The new permit is adjacent to and further offshore from Origin Energy's other Canterbury permit, the 12,630 sq km PEP 38262, which Origin was awarded in August last year.
Rob Willink, Origin Energy's executive general manager for exploration, said from Brisbane that the company had acquired the new permit after encouraging seismic results from large basement structures off the Otago coast in Origin's PEP 38262 permit closer inshore.
Origin acquired earlier this year 1000 km of 2D seismic data in its Carrack regional survey. One of the targets of this survey was the large Carrack lead approximately 50 km east of Dunedin which pre-survey was understood to be 400 sq km in size. The Carrack lead lies in approximately 1000-1300m deep water.
Carrack lies about 50 km southeast of the Galleon-1 well where gas-condensate flows were found in the 1980s and about 60 km south of the large Barque prospect at similar depths in PEP 38259 which operator Tap Oil plans to drill next year.
Mr. Willink said Origin's prime interest in the new permit would be targeting some of the large basement highs such as the Benreoch high in 1000m to 1500m deep water. Origin would also be examining stratigraphic onlap plays further north, south of Banks Peninsula.

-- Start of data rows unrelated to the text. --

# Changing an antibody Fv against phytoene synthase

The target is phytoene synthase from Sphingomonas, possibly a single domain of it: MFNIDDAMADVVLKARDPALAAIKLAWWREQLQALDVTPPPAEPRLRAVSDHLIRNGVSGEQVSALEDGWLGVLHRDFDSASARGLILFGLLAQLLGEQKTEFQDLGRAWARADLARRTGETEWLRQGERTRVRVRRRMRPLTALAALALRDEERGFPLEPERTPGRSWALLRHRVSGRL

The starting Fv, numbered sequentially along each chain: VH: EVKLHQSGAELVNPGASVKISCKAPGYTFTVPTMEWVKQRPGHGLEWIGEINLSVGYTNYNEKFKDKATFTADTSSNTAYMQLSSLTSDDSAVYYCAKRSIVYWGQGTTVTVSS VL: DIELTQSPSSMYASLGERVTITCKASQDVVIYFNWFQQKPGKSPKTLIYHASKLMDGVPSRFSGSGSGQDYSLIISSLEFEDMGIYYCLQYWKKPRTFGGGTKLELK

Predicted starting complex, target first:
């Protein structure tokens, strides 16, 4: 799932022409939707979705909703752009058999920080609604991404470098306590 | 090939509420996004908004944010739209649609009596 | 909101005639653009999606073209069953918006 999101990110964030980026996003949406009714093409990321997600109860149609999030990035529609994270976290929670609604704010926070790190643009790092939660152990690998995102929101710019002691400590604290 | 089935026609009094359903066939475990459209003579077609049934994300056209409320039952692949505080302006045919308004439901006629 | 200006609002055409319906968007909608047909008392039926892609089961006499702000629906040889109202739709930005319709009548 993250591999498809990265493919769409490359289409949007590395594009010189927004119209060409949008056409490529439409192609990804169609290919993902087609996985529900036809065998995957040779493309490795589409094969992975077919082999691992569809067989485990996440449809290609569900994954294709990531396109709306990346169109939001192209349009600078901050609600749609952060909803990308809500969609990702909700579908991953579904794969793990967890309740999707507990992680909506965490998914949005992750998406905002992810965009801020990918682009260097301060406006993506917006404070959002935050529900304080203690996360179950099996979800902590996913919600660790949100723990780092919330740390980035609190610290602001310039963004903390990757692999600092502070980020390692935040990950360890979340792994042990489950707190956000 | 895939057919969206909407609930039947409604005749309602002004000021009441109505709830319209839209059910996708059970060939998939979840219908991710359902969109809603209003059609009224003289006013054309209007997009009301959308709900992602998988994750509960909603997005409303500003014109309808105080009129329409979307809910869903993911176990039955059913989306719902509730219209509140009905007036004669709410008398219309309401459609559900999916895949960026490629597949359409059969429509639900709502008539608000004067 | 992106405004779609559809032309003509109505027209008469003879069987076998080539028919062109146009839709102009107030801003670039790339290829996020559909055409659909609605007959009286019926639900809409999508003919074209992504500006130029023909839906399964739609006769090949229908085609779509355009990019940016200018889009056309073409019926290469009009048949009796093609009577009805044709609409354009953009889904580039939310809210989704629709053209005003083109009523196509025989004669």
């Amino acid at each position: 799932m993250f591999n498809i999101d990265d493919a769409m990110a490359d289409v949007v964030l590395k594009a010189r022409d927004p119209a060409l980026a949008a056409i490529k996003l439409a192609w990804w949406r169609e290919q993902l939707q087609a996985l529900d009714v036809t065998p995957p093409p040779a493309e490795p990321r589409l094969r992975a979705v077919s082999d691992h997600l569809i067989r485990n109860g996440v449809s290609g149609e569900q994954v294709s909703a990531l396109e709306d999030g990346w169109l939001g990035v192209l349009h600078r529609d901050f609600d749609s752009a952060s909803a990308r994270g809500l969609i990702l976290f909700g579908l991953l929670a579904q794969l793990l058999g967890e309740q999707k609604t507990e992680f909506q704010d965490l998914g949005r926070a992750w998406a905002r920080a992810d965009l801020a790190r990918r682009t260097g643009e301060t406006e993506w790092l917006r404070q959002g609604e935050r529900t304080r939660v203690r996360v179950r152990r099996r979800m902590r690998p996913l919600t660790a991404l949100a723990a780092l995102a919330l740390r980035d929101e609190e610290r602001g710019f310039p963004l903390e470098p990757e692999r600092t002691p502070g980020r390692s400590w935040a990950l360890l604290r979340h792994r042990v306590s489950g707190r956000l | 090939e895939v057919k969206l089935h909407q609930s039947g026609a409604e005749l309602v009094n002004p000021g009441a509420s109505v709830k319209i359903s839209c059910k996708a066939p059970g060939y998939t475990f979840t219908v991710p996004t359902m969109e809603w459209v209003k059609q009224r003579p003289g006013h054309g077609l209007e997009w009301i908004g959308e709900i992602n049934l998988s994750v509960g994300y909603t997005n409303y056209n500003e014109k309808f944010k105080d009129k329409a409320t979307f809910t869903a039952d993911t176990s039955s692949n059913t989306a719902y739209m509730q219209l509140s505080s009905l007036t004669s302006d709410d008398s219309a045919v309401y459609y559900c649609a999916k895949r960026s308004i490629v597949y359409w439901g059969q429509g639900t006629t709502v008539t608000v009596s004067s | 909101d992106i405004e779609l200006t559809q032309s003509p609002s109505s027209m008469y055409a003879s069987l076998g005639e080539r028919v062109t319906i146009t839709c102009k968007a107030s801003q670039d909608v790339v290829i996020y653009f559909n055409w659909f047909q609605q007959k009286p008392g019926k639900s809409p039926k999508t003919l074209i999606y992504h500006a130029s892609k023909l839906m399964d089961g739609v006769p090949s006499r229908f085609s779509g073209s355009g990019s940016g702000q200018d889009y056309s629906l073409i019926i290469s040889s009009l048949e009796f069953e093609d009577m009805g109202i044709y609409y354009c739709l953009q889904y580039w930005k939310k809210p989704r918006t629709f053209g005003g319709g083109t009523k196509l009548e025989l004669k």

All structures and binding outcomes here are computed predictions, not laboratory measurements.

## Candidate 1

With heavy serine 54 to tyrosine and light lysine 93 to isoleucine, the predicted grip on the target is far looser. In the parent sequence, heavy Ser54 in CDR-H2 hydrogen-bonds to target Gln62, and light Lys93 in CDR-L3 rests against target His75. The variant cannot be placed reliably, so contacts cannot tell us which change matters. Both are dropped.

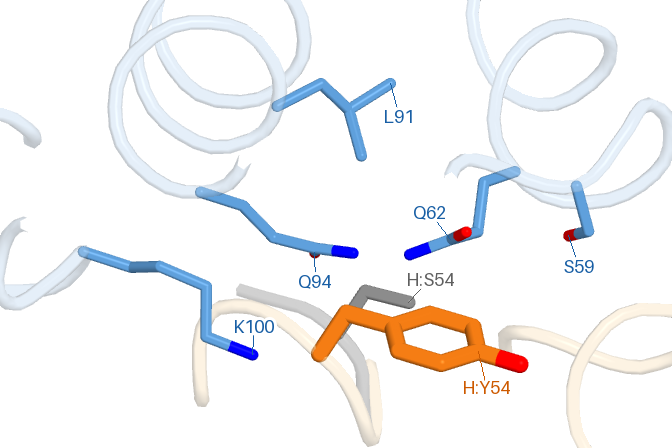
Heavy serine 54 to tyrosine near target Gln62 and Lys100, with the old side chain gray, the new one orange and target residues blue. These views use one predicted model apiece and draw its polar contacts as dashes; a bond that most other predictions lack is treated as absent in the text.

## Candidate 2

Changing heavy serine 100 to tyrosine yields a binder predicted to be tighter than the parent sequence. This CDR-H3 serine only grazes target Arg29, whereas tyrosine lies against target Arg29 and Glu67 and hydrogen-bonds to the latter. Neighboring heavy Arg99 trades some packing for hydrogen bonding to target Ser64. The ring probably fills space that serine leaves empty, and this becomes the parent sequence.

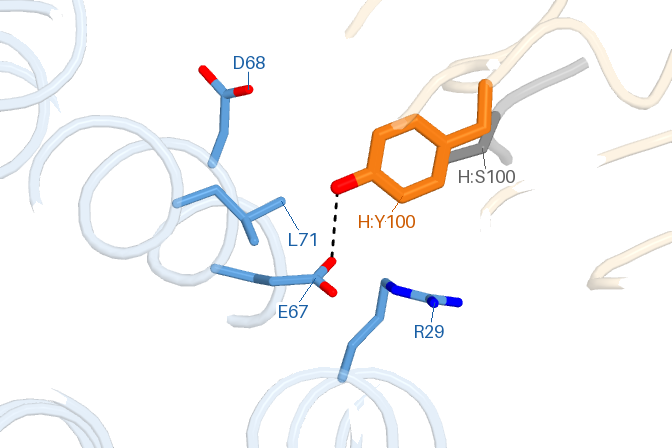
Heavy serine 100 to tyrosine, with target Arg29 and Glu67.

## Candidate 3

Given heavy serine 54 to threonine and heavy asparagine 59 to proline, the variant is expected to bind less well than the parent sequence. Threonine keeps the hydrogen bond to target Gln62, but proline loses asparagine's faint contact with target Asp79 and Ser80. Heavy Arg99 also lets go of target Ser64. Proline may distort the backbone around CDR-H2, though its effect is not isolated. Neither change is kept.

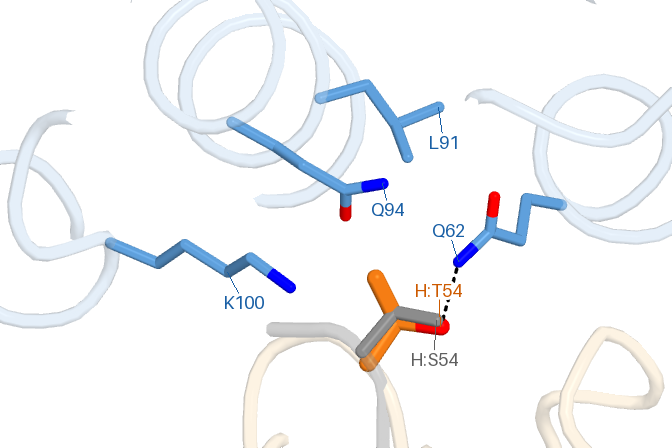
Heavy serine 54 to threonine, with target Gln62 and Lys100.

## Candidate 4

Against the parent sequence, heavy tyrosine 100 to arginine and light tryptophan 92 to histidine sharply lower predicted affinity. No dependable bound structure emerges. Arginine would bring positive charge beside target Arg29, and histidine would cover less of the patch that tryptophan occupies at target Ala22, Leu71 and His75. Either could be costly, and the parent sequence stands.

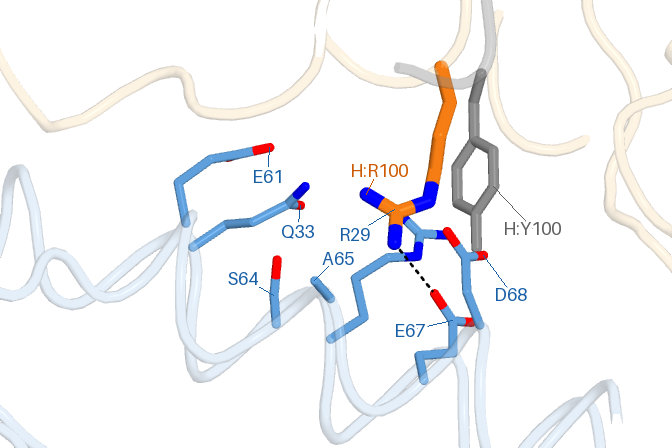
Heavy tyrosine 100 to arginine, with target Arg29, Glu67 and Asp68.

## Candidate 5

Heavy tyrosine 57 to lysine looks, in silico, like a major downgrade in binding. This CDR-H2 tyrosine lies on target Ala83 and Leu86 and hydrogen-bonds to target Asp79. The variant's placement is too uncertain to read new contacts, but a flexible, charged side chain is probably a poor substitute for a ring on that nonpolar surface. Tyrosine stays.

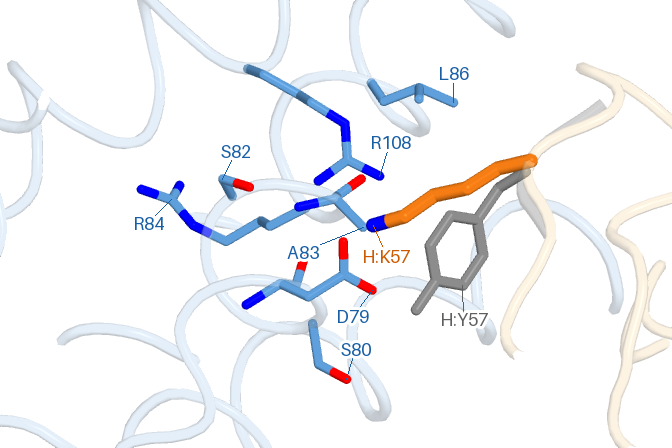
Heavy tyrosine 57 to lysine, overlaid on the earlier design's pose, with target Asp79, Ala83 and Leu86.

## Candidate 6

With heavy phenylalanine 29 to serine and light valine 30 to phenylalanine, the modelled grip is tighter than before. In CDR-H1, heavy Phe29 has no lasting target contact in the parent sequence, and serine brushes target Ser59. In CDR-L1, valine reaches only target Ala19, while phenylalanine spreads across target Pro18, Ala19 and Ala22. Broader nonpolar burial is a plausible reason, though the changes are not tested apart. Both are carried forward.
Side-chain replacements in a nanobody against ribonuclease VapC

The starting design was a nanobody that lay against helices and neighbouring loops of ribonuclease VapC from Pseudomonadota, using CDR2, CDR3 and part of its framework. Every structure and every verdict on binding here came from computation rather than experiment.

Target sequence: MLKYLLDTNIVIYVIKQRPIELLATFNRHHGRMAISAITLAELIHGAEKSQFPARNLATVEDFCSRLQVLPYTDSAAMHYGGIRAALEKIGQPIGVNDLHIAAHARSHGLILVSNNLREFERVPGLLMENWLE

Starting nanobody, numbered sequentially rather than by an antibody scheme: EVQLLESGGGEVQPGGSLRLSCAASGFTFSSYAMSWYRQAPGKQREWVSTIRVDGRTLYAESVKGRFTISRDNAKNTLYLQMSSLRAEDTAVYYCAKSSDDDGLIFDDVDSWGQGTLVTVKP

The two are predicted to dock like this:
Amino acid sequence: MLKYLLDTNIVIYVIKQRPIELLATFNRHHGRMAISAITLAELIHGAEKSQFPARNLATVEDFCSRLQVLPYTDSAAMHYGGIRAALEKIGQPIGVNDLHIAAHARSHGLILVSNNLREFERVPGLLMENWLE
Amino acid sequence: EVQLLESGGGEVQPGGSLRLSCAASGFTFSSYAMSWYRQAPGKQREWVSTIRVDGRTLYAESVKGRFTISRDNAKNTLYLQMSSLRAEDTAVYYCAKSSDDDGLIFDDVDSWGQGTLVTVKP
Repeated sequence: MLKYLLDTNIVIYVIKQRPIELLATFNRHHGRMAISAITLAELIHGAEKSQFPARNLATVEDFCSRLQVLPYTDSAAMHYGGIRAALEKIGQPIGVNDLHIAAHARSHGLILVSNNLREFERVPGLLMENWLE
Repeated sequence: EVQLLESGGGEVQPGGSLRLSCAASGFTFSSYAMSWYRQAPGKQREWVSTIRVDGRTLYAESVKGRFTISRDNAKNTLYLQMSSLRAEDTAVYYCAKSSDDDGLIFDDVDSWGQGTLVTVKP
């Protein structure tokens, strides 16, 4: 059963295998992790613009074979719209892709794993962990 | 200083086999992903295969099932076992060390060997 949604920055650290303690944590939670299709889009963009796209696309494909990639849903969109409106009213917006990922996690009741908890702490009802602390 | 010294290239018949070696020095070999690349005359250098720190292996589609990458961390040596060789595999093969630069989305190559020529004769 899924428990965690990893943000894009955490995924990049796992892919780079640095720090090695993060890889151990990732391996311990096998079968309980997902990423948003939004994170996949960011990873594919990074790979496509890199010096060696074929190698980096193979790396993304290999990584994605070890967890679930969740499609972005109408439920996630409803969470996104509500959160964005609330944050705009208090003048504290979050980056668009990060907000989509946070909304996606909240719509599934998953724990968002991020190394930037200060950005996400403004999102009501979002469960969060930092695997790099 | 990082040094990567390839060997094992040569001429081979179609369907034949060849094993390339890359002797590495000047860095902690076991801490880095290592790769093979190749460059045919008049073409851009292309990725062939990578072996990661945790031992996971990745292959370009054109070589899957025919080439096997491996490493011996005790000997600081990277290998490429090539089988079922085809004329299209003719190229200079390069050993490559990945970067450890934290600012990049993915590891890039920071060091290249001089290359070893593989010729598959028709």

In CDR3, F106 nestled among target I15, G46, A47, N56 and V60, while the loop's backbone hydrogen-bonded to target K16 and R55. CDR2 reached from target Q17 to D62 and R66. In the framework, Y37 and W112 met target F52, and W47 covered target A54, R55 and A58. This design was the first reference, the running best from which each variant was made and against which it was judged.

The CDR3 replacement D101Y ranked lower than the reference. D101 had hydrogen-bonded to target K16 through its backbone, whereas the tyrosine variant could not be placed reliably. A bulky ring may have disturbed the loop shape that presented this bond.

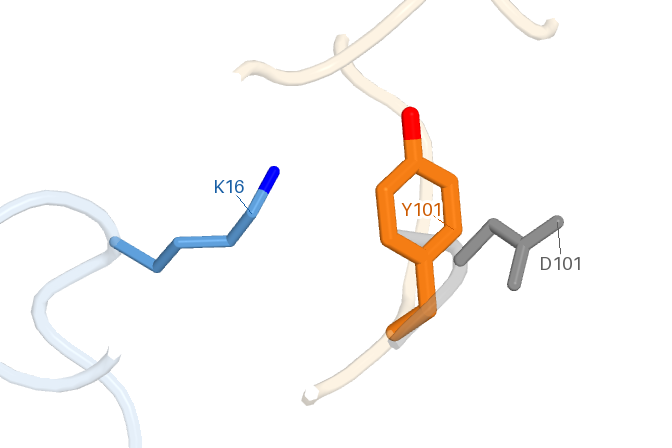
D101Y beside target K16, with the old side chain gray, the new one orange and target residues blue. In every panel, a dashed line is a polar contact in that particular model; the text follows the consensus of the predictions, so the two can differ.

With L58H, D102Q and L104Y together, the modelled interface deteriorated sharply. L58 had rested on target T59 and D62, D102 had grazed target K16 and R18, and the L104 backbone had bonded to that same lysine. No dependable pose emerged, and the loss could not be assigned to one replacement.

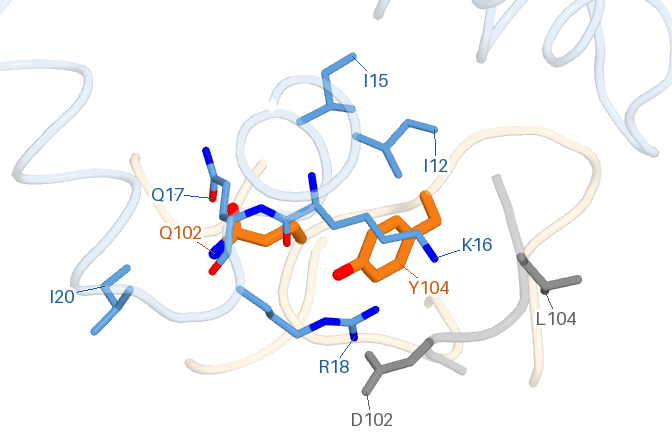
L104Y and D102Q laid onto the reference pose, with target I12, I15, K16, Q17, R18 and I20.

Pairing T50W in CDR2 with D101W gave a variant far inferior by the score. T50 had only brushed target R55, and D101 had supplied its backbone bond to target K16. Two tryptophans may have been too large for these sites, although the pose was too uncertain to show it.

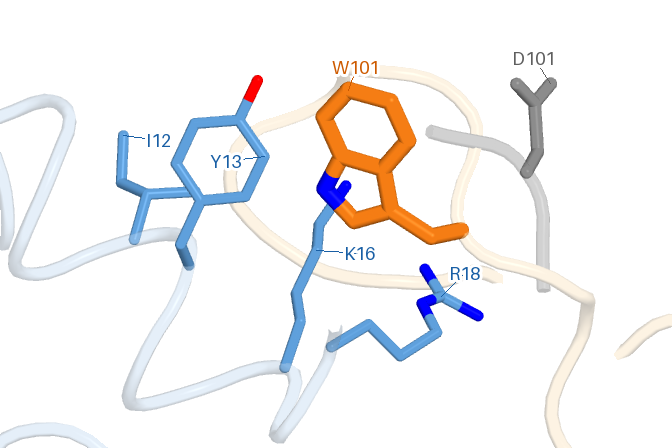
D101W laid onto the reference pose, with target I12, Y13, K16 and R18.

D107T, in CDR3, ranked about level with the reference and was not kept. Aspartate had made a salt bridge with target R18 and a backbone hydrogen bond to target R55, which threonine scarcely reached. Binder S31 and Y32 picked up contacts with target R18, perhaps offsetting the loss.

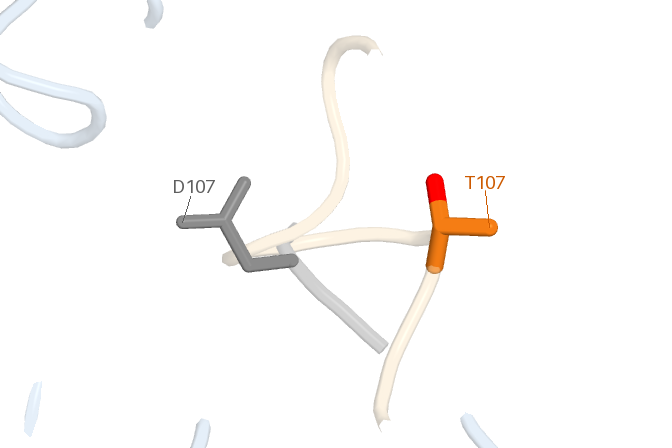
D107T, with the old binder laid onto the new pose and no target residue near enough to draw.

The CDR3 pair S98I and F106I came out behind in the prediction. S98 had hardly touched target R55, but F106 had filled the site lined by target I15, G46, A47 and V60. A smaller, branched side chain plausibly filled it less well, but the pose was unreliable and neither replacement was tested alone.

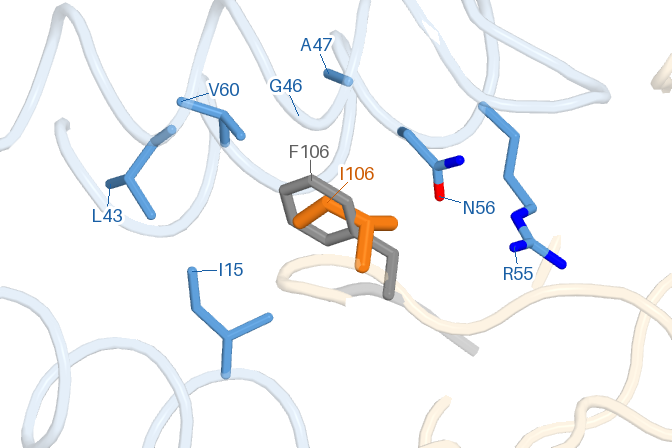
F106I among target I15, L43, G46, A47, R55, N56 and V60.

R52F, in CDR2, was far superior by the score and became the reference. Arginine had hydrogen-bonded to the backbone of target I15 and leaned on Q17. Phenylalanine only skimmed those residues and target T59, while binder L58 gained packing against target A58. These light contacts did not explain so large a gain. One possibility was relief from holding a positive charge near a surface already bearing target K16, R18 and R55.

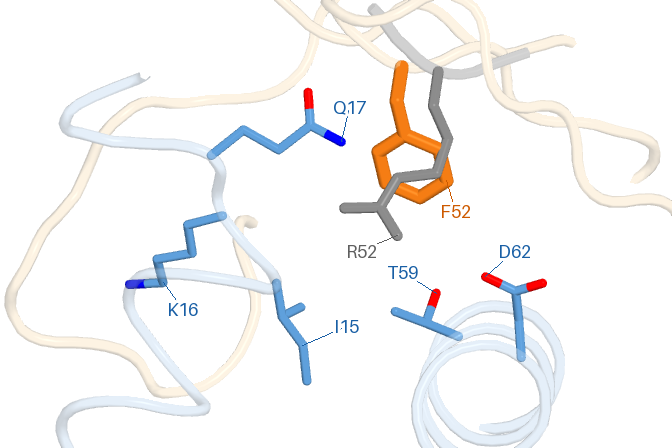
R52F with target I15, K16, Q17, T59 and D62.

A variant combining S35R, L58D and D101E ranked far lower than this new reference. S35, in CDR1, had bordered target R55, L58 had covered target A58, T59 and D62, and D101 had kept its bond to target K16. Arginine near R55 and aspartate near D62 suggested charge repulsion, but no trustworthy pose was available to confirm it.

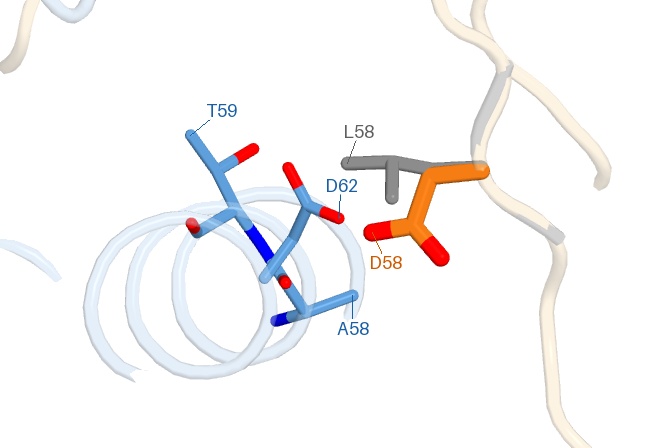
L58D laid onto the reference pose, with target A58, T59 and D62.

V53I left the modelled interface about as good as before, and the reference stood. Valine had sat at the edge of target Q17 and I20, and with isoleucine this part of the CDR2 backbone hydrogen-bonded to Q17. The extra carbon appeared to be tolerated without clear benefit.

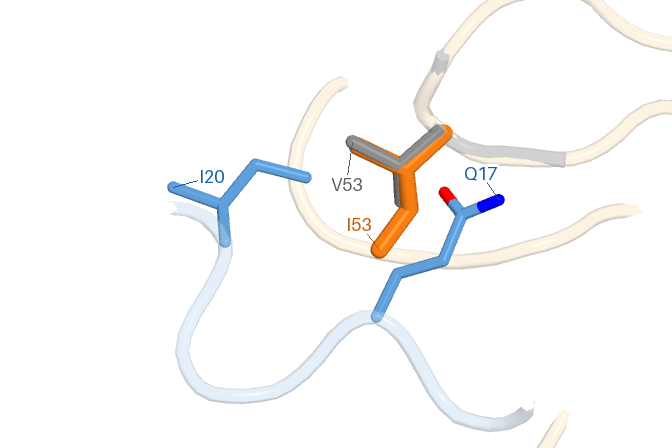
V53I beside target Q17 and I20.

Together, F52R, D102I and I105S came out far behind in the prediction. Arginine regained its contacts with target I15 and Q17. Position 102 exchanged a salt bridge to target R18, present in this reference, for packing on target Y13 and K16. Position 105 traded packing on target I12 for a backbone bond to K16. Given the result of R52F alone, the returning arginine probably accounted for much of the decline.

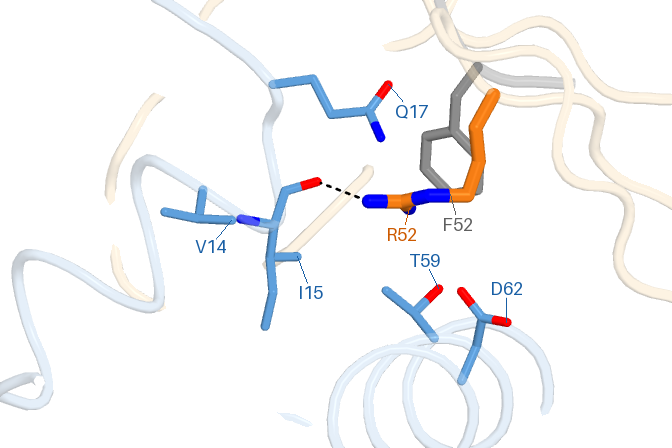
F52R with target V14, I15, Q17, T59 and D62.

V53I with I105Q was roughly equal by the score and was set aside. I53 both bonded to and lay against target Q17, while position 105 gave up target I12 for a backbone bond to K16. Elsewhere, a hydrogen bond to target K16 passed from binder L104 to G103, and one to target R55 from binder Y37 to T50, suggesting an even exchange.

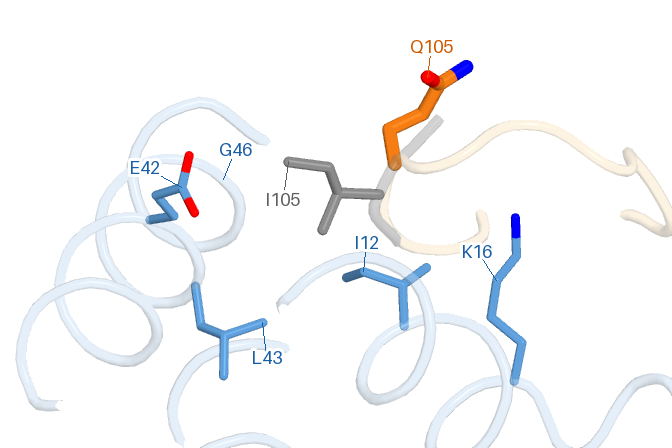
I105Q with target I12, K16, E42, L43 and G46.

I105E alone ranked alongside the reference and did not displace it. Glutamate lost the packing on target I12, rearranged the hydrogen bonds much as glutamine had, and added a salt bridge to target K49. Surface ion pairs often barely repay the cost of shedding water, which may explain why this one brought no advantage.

He said this was high risk frontier exploration. Though the water depths were well within current oil industry capability the very high cost of any deepwater development meant large reservoirs needed to be found to make development economic.
Mr. Willink said that Origin plans to acquire about February next year some 2300 km of 2D seismic across both of its Canterbury Basin permits.
Under the proposed work program for the new permit Origin is to drill an exploration well within four years.